Hallow
- Type: Private
- Industry: Meditation
- Founded: December 2018; 7 years ago
- Founders: Alex Jones Erich Kerekes Alessandro DiSanto
- Headquarters: Chicago, Illinois, U.S.
- Key people: Alex Jones (CEO)
- Website: hallow.com

= Hallow (app) =

Catholic prayer and meditation app

Hallow is an American Catholic meditation and prayer app owned by Hallow, Inc.

The Hallow app provides audio-guided Bible stories, prayers, meditations, sleep, and Christian music. Other features include community challenges and daily prayers such as the Catholic practice of Lectio Divina, curated music, praylists, and options to set prayer routines.

Hallow is based in Chicago, Illinois in the United States. Alex Jones is the chief executive officer (CEO) of the company.

==History==
Hallow was founded by Alex Jones, Erich Kerekes, and Alessandro DiSanto in December 2018. Alex Jones, who grew up as a Catholic, lost his faith as a teenager. With the use of meditation, Jones chose to revert to Catholicism and made the decision to create a platform to assist others in a similar situation.

In January 2022, the app was launched in the Spanish language.

As of February 2022, the app has been downloaded more than two million times. Hallow's subscription is available in two tiers: monthly and yearly. Since then actor Jonathan Roumie, who portrayed Jesus in The Chosen, has appeared in ads for the app.

In April 2022, Hallow announced a partnership with American actor Mark Wahlberg.

In June 2022, Hallow started the I am Here Eucharist campaign in partnership with the Roman Catholic Archdiocese of Detroit.

In April 2025, the app cut ties with British actor and comedian Russell Brand, after he was charged with rape and other sexual offenses.

==Controversies==
In November 2023, Hallow received criticism from conservative Catholics, including Lila Rose, after partnering with actor Liam Neeson. This was due to Neeson having previously advocated for pro-choice causes, as well having fought to help successfully repeal the Eighth Amendment of the Constitution of Ireland. Following criticism, Jones defended Hallow's decision to hire Neeson. In December 2024, Jones changed his stance, describing the partnership as a mistake.
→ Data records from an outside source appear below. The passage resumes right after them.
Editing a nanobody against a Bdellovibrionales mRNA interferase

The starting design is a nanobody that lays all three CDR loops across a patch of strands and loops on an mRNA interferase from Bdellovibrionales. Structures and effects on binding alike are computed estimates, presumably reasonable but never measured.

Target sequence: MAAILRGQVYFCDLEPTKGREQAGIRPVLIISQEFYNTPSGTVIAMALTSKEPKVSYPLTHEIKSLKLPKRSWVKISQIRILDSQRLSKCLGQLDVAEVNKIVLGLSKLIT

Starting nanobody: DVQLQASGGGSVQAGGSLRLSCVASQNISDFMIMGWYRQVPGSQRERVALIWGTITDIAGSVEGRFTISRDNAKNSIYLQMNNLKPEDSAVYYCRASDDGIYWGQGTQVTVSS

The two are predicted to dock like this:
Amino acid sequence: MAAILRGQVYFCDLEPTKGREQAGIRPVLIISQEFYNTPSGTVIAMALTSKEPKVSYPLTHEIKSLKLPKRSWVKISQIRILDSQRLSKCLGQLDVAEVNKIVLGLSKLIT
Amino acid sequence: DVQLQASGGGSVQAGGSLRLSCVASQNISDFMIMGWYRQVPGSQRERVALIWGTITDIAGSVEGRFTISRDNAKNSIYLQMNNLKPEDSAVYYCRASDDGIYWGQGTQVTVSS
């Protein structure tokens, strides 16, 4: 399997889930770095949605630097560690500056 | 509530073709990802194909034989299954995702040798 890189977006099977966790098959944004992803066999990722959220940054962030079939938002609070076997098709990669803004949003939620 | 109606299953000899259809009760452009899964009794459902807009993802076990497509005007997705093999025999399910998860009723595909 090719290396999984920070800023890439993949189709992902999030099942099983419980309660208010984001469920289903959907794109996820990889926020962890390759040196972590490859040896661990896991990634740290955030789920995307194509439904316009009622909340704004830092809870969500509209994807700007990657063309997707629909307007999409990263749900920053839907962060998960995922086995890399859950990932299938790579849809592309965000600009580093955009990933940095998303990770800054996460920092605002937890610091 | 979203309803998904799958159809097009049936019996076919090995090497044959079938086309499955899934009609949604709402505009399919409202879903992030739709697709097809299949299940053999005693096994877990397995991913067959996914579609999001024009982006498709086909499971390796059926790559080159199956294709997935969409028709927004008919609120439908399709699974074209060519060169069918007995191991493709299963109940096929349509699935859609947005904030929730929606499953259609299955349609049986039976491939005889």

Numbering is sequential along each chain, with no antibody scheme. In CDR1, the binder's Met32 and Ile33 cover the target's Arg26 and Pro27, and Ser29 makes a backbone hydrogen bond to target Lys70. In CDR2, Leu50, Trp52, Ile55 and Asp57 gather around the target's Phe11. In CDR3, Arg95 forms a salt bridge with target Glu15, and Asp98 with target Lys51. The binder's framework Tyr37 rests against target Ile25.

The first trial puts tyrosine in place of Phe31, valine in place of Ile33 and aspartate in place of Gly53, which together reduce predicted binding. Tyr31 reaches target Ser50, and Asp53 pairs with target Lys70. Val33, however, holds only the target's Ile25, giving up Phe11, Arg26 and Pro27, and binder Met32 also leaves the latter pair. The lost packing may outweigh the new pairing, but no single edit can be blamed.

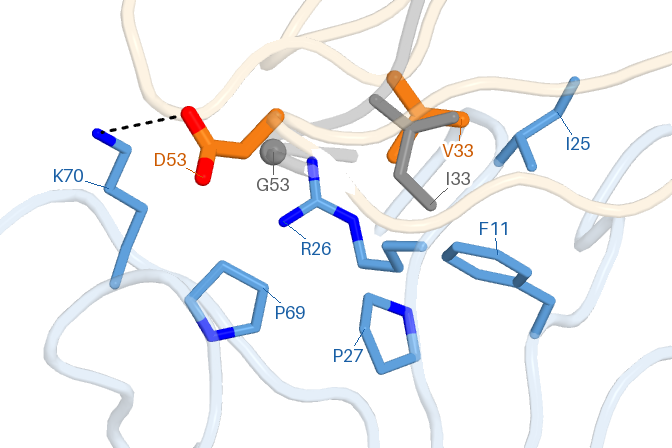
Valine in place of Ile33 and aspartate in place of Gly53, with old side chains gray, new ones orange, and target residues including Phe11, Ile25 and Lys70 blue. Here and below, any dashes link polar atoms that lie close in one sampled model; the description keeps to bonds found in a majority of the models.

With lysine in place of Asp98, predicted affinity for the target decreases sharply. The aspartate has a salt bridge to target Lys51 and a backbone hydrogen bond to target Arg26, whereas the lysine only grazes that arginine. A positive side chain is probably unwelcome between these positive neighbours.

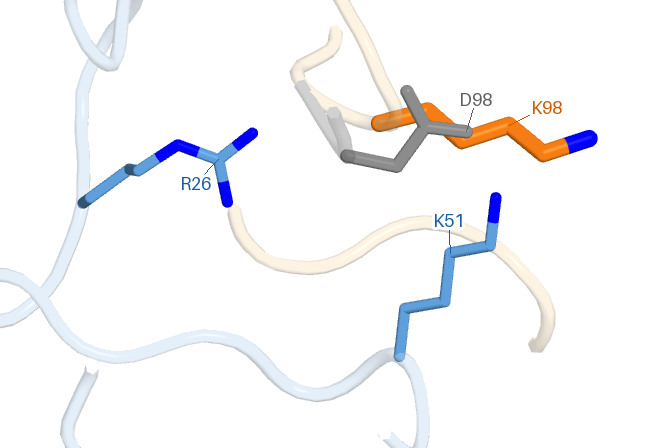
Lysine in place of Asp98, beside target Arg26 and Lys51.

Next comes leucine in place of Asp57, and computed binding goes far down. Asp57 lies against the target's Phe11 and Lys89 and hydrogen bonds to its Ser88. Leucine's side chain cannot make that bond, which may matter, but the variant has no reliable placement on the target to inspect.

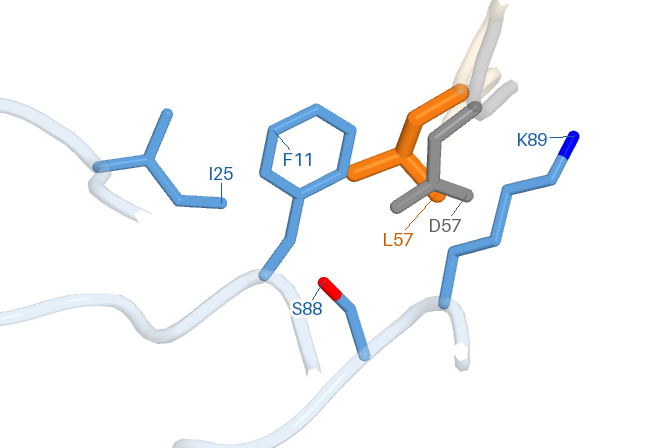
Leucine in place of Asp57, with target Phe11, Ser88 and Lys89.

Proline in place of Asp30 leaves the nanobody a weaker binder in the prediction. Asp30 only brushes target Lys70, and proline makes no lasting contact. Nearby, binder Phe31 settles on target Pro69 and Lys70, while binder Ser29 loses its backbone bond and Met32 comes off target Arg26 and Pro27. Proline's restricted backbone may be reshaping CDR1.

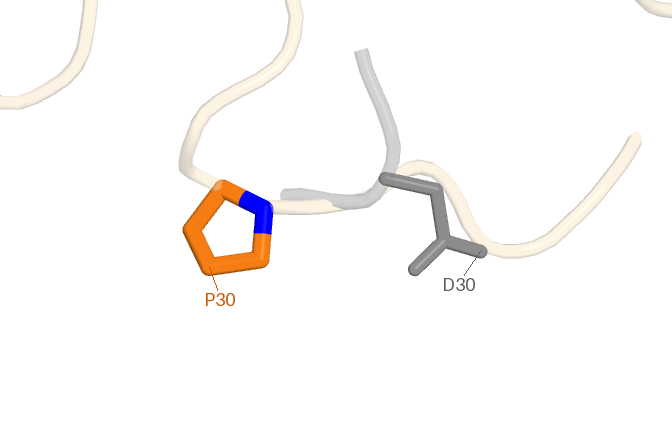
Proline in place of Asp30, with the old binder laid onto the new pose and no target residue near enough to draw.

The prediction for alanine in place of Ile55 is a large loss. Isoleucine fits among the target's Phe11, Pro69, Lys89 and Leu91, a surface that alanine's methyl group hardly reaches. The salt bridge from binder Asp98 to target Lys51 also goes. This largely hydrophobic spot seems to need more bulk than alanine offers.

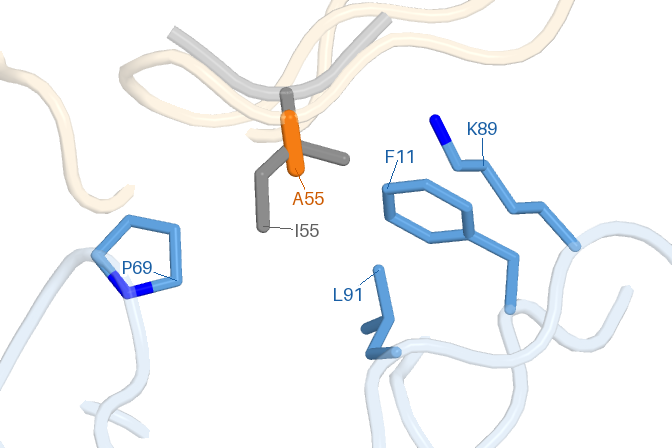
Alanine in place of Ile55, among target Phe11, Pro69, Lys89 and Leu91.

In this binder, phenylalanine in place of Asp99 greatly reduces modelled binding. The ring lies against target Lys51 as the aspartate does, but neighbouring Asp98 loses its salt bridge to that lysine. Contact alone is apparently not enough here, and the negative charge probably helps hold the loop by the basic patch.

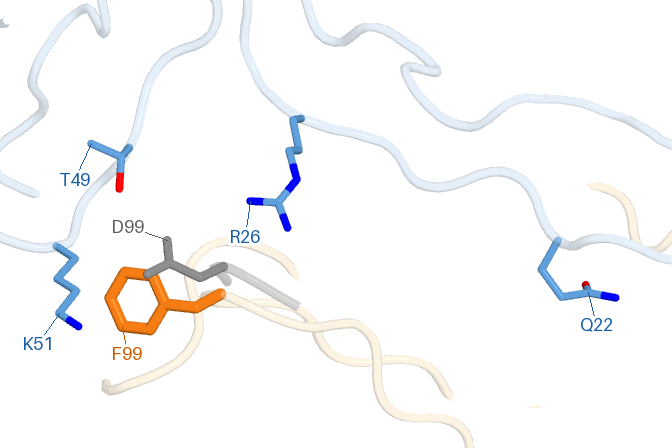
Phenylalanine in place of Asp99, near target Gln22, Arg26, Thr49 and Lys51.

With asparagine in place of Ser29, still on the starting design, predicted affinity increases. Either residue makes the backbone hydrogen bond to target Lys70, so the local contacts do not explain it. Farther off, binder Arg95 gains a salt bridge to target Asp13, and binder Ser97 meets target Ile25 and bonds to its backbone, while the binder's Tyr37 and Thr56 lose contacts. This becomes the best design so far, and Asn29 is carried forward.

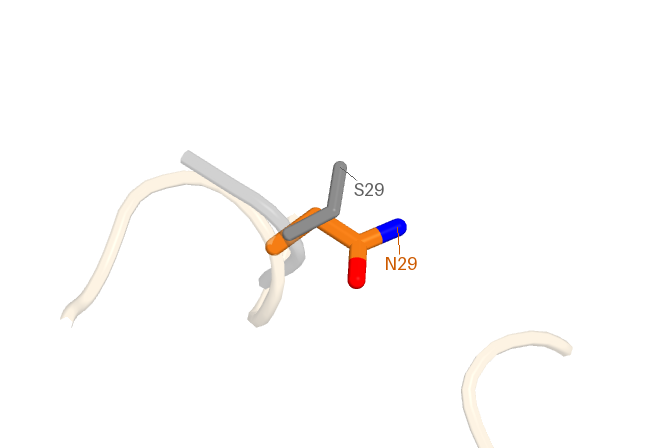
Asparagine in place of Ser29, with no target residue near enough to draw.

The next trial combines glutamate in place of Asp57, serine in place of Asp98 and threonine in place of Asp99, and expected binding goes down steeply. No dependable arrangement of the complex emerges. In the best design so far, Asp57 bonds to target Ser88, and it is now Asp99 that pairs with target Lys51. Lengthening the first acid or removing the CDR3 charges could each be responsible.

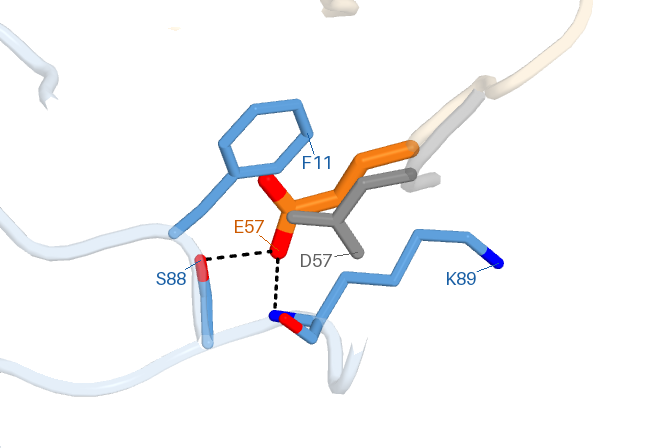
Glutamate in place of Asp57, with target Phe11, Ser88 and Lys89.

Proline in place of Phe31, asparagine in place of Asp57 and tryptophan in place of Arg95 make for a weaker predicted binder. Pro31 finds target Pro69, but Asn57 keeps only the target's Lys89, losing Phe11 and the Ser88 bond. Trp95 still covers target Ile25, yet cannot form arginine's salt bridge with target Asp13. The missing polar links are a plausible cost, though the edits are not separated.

Conservative Catholic magazine Crisis has criticized Hallow as "shallow", and accused the app of "problematic monetization and celebritization of prayer". Giles Fraser of UnHerd has also criticized the app for its pricing model, which is set at $69.99 annually as of May 2025. Fraser also pointed to the app's estimated $51.4 million annual income, while comparing the subscription cost to medieval indulgences.

== Popularity ==
In February 2024, Hallow reached the No. 1 spot in Apple's App Store, ahead of ChatGPT, Google and others.